:: Data in this exercise ::
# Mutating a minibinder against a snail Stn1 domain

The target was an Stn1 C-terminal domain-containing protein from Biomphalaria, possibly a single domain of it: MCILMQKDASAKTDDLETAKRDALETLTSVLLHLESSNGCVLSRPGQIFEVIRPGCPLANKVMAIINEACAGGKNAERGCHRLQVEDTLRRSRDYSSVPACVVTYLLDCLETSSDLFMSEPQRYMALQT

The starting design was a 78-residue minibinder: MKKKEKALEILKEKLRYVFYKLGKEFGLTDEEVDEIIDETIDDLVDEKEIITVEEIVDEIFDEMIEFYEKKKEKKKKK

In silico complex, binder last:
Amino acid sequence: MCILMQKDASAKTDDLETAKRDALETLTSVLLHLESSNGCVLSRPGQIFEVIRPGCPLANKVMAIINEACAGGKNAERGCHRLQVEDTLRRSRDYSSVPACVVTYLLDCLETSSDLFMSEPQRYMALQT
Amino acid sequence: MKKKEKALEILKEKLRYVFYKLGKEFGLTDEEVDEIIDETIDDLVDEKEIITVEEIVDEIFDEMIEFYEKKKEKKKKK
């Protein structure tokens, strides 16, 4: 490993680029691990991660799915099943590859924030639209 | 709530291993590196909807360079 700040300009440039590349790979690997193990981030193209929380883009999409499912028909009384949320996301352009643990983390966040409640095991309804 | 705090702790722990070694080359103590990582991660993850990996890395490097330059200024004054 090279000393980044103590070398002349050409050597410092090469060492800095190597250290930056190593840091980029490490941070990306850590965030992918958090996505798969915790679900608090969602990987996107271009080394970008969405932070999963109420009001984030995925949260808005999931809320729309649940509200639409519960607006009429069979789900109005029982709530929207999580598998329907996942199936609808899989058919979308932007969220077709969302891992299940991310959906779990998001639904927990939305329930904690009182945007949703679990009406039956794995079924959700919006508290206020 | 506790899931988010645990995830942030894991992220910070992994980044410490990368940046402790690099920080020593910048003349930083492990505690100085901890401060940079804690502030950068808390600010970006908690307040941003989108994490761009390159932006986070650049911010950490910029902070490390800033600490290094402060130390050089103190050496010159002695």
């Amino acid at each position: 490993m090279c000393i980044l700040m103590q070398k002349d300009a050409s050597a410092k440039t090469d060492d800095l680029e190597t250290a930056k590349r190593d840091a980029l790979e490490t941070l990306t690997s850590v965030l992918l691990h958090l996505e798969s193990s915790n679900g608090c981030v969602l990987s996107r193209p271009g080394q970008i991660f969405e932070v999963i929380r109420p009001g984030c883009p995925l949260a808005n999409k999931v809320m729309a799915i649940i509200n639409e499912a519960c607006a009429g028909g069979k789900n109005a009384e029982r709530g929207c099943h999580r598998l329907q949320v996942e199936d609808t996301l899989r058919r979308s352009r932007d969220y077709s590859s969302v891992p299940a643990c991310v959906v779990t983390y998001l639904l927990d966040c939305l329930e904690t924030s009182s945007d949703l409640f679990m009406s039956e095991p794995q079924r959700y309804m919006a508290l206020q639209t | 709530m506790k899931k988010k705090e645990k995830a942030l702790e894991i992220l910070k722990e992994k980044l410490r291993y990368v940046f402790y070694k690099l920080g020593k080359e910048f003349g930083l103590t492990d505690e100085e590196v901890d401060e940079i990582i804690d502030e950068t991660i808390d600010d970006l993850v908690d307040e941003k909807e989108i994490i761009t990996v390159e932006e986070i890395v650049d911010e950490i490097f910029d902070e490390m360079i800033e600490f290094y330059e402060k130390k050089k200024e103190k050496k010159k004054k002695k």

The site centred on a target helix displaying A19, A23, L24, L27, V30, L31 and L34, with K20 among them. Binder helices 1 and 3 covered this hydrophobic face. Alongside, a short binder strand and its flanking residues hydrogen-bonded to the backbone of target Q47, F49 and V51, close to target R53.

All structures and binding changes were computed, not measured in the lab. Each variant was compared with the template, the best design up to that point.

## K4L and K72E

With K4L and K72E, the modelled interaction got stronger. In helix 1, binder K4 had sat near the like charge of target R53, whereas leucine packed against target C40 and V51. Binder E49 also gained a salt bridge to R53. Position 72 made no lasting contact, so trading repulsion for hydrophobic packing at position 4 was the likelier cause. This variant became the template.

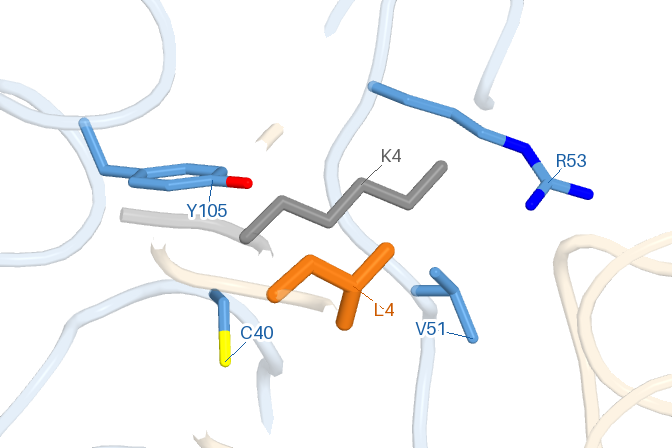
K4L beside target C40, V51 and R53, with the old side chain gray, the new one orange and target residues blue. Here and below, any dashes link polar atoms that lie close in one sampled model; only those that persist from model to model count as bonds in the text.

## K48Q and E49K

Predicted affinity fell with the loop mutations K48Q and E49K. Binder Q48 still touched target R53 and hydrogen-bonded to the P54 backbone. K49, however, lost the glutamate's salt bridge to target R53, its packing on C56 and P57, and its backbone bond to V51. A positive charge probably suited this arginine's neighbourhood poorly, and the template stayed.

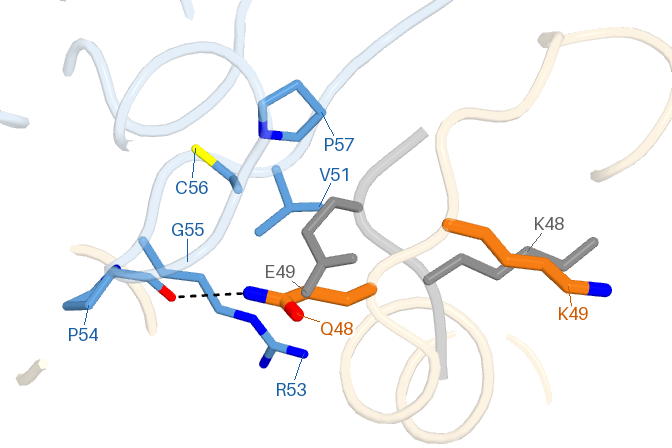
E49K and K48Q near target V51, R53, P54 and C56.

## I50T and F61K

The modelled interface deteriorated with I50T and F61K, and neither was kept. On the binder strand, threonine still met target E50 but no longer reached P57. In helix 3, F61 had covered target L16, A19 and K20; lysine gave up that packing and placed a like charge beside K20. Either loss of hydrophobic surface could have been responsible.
:::
Starting with the line that has "## K48Q and E49K" and ending with the last line of the records, retype every line exactly and only those lines. Do not include the pictures.

## K48Q and E49K

Predicted affinity fell with the loop mutations K48Q and E49K. Binder Q48 still touched target R53 and hydrogen-bonded to the P54 backbone. K49, however, lost the glutamate's salt bridge to target R53, its packing on C56 and P57, and its backbone bond to V51. A positive charge probably suited this arginine's neighbourhood poorly, and the template stayed.

E49K and K48Q near target V51, R53, P54 and C56.

## I50T and F61K

The modelled interface deteriorated with I50T and F61K, and neither was kept. On the binder strand, threonine still met target E50 but no longer reached P57. In helix 3, F61 had covered target L16, A19 and K20; lysine gave up that packing and placed a like charge beside K20. Either loss of hydrophobic surface could have been responsible.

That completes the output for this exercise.